Похоже, что Екатерина была осмотрительнее и проницательнее многих своих друзей-философов – может быть, в силу монаршего положения, да не просто монаршего, а монаршего в России, невероятно сложной стране. Разумеется, она видела, что никакие голые схемы тут не подходят, хотя и могут оказаться в известной степени полезными. Так же она подходила и к воспитанию внуков. Шла путём непроторенным, методом проб и ошибок, в чём-то и вправду перехлопотала, где-то что-то недоглядела… Но старалась искренне! Наконец, она просто любила внуков, помимо всех мудрёных теорий, а это тоже дорогого стоит. Между прочим, из педагогических успехов императрицы особенно интересен один, а именно: подарив маленькому Александру имение («Александрова дача») [5, 19], Екатерина обдуманно располагала там аллеи, лужайки, пруды, гроты и статуи – всё с символическим значением, дабы отрок естественно и ненавязчиво впитывал в себя образы русских побед, крестьянских полей, родной природы, царственных предков, в том числе Екатерины (как же без этого!), и, наконец, образ Бога: на высшей точке парка, на холме, находился Храм Розы без шипов. На внутренней поверхности купола этого храма изображён был Пётр Великий, символическая же Россия опиралась на щит со светлым ликом самой бабушки [5, 20].

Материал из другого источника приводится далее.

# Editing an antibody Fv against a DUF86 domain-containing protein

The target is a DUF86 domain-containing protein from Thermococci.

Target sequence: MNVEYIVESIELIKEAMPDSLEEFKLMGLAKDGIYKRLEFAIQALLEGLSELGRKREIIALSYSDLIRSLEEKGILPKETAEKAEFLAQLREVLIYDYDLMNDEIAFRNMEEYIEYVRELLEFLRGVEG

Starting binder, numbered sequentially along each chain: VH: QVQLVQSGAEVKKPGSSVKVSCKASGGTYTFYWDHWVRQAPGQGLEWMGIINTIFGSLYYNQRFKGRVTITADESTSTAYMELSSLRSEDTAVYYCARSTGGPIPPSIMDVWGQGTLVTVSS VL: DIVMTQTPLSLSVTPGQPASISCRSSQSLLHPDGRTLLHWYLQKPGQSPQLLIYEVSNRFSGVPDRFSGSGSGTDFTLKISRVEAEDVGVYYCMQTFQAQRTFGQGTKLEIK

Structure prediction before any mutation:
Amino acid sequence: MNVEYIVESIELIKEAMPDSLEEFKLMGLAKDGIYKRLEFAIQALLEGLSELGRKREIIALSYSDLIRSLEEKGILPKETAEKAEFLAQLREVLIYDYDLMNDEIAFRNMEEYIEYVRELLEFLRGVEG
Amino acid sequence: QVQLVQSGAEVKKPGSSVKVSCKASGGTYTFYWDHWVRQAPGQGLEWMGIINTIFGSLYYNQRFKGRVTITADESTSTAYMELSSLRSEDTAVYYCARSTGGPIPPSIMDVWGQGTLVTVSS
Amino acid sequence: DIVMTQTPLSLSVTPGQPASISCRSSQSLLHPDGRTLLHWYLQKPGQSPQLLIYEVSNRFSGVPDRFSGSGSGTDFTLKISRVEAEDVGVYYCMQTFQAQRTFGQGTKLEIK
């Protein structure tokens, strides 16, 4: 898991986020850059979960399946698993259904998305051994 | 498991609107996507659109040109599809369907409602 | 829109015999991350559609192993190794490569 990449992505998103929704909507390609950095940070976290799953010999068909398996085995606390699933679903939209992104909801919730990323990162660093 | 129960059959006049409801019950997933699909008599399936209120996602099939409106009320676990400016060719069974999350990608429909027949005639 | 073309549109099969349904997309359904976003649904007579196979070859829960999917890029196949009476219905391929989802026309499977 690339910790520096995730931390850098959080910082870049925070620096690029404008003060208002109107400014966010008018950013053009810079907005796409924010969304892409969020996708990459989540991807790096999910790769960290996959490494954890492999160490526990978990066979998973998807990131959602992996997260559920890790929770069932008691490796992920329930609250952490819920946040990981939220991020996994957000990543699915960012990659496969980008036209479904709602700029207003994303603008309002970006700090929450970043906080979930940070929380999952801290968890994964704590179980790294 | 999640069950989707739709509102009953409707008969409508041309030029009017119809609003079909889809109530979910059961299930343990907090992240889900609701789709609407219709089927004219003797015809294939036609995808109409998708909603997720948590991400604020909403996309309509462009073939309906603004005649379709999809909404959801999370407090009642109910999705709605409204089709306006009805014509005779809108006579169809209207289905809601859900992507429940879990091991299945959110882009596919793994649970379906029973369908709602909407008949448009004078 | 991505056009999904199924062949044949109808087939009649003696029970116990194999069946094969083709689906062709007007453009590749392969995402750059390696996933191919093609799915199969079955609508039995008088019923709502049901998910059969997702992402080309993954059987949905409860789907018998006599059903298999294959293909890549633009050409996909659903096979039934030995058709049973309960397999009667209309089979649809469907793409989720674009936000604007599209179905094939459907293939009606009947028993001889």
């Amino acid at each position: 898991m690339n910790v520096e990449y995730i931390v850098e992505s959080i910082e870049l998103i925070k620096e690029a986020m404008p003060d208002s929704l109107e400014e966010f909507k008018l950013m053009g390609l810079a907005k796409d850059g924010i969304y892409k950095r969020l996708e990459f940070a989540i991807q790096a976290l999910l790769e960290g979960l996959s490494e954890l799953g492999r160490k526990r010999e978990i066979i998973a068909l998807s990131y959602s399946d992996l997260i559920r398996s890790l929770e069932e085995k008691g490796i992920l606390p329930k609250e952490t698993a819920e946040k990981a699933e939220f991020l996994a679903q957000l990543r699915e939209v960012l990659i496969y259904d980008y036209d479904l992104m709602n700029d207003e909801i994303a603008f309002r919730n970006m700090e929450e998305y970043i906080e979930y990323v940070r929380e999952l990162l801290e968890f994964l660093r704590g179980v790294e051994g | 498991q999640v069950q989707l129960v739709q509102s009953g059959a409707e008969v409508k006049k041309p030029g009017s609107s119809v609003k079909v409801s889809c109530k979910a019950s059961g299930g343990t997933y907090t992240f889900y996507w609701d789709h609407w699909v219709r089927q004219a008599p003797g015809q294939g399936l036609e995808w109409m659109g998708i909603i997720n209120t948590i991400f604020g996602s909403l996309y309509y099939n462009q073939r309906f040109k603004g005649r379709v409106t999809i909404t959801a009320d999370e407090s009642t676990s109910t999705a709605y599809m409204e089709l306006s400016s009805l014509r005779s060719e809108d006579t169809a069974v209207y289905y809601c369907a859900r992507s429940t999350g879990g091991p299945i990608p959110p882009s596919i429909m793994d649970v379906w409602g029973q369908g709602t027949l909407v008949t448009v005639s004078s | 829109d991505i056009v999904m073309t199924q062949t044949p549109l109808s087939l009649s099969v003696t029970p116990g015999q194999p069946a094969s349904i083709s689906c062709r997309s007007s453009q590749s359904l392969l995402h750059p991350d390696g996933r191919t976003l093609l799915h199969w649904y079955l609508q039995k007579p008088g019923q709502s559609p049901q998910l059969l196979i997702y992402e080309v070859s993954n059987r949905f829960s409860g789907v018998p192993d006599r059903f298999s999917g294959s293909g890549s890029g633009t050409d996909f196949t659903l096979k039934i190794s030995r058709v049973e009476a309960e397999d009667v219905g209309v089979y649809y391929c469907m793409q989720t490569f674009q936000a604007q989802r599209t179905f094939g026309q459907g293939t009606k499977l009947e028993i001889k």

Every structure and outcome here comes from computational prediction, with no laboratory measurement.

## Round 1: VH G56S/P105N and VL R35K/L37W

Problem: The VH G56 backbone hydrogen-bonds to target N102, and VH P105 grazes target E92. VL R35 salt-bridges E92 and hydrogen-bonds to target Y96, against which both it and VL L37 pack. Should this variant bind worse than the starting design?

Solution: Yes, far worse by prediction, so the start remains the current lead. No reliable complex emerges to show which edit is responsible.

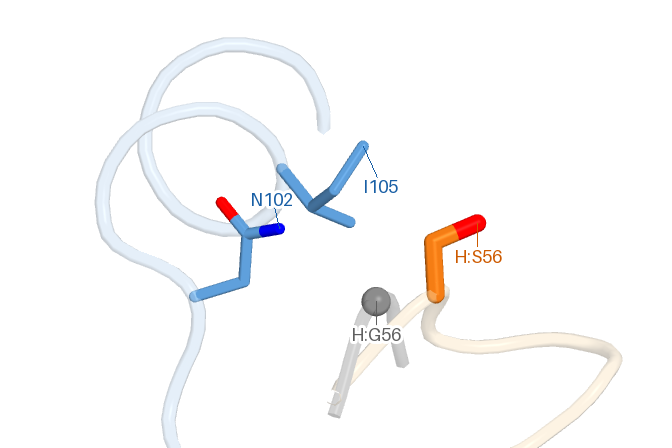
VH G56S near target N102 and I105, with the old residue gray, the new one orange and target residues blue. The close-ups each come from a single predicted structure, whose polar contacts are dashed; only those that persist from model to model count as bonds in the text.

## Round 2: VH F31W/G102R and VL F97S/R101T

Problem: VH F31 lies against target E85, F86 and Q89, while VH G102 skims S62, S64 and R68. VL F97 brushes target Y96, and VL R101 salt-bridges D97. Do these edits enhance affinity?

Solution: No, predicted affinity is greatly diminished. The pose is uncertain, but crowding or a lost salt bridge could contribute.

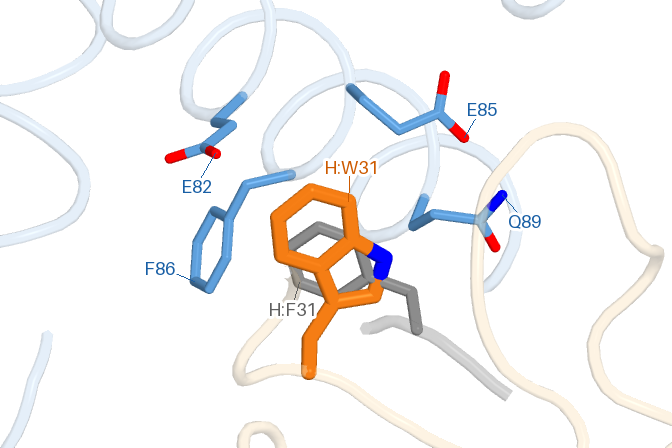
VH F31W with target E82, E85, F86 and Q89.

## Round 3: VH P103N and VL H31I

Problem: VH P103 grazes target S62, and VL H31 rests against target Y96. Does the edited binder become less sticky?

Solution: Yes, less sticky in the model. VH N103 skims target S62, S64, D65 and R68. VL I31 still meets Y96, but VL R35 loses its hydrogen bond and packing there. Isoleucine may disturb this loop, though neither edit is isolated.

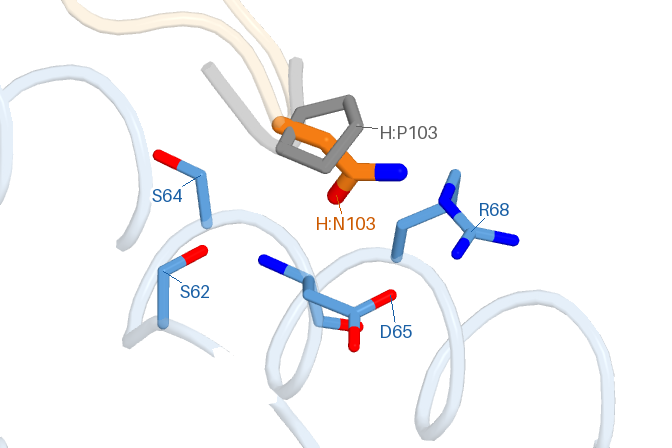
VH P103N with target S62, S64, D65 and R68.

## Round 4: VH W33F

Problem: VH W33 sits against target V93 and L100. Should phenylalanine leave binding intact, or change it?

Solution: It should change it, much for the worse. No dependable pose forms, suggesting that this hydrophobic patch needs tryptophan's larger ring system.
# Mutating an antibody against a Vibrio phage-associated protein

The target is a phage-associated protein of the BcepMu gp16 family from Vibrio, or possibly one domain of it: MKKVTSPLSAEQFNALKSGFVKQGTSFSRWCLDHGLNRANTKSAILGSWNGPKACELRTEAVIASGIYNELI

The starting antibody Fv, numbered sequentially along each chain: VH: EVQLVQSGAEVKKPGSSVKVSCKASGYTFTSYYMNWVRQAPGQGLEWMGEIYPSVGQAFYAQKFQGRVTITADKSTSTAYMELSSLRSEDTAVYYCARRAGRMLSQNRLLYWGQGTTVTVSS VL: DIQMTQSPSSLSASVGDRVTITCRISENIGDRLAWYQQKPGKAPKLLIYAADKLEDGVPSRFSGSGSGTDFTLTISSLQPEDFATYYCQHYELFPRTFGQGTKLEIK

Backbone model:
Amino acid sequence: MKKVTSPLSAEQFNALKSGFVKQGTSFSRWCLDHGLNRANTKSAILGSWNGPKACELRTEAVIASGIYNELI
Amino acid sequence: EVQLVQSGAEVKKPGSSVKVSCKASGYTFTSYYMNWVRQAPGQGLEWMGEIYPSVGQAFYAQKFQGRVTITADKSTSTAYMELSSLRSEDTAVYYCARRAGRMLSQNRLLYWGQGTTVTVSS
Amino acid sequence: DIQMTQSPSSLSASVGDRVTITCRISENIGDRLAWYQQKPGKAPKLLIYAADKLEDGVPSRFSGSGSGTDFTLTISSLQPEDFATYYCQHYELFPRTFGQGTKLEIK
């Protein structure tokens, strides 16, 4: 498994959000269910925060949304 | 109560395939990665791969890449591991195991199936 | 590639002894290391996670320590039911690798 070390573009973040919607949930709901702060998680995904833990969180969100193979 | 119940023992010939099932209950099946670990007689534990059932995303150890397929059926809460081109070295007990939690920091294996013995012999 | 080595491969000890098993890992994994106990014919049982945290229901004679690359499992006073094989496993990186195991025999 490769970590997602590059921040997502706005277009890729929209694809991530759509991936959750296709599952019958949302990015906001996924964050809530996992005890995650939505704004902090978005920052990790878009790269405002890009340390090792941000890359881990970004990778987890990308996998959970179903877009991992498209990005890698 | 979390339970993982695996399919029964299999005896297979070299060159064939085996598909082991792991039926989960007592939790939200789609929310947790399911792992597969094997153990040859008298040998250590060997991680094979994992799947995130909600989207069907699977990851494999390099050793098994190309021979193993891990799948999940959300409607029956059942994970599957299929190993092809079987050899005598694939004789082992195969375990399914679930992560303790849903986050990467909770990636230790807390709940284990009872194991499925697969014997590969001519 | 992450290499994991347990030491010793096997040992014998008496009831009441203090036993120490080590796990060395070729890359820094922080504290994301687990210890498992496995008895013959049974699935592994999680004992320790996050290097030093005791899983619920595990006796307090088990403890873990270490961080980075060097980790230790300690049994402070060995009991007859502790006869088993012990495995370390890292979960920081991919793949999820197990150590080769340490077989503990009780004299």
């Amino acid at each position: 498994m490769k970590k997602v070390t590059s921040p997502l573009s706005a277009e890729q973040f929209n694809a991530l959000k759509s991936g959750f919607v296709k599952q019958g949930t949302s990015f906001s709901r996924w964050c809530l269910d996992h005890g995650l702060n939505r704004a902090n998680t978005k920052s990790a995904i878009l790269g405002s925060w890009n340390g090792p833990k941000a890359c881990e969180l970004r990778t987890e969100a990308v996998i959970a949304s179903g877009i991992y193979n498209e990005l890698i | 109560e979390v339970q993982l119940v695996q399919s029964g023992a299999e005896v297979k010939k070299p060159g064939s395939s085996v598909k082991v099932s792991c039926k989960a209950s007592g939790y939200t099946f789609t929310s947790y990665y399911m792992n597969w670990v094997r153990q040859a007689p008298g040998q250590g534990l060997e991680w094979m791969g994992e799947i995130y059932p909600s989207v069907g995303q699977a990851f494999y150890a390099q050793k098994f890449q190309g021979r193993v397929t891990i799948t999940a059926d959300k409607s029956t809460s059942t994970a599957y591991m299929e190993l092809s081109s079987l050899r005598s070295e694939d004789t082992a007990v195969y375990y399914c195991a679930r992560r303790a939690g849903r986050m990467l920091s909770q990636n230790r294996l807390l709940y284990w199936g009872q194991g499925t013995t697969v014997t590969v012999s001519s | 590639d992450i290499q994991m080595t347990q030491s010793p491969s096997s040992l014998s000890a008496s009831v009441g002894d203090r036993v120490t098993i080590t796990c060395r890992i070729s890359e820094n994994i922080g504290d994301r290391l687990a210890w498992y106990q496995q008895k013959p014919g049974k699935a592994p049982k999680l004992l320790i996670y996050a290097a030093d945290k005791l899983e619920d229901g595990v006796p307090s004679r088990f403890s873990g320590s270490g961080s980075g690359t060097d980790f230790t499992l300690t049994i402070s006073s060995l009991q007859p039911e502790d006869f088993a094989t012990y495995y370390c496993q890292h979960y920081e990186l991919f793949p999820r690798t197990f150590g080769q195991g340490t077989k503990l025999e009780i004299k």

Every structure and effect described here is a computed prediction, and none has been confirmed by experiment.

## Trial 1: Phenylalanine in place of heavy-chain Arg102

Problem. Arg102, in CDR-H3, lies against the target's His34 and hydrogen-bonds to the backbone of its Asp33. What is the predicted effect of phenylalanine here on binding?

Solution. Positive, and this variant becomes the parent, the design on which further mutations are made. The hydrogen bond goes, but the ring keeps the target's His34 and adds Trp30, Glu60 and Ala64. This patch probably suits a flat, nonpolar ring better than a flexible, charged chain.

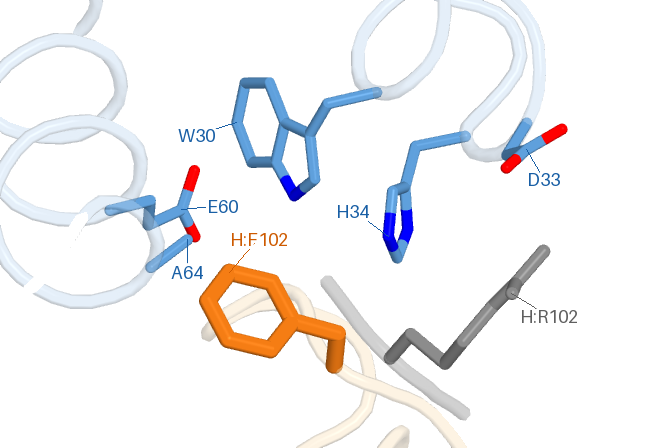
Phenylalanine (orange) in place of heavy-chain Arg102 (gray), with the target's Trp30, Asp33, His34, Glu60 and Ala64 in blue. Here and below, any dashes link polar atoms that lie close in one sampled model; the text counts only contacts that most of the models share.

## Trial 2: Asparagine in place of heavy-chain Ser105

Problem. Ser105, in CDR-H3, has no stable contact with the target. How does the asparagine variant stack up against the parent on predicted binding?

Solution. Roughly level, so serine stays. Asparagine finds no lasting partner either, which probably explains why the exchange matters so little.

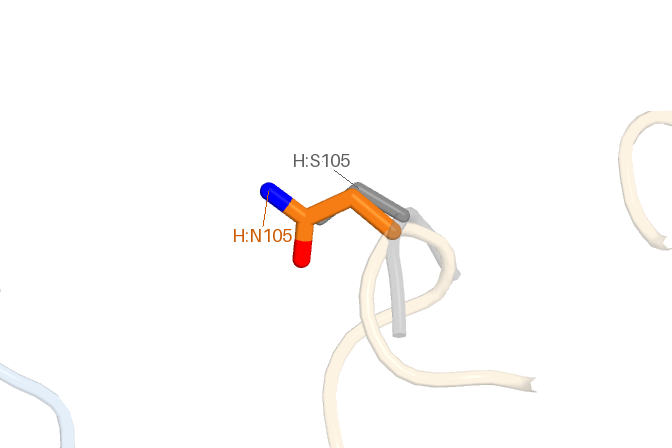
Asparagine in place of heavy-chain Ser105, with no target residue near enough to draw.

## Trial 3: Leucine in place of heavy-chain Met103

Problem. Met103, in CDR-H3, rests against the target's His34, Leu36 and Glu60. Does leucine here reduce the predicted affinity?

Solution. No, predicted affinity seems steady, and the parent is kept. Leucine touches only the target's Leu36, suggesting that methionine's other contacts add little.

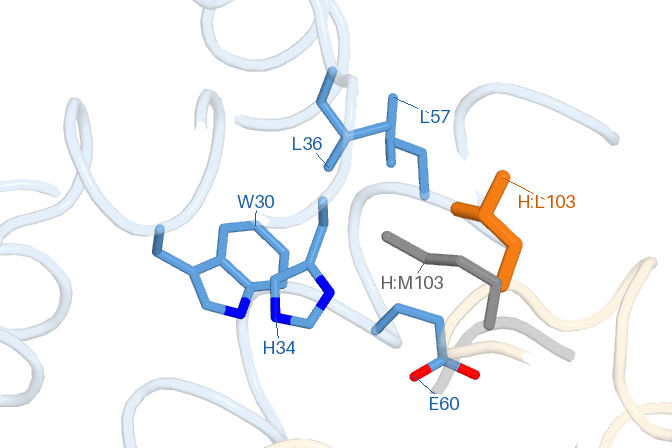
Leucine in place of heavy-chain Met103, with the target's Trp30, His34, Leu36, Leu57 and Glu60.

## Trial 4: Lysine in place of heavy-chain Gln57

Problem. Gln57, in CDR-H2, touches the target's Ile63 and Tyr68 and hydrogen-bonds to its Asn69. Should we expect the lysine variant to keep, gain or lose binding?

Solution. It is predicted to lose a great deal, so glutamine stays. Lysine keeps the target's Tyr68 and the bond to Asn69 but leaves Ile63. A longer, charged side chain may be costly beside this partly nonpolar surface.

Синкретический, так сказать, образ Божий – для православной страны, безусловно, выглядящий удалённо от традиций. Конечно же, это отголосок дурно понятого «свободомыслия», характерного для тех лет – но не стоит быть слишком критичным. Не одна Екатерина поддалась веяниям эпохи, а она, к тому же, сумела найти в этих веяниях и безусловно ценное. Отметим, наоборот, лучшее в этом проекте. Царица предлагала внуку вполне натуральный историко-экологический комплекс – в ту пору, когда и слов таких не знали. Действительно, юный царевич в Александровой даче – попытка создать гармонию личности, экосистемы (биосферы в целом) и культуры; идея, потенциал и перспективы которой и в наши-то дни только-только начинают осознаваться всерьёз. Тогда же подобные перспективы были, вероятно, неведомы и самой Екатерине, но идея, несомненно, коснулась её, и мы, два с лишним столетия спустя, должны это оценить.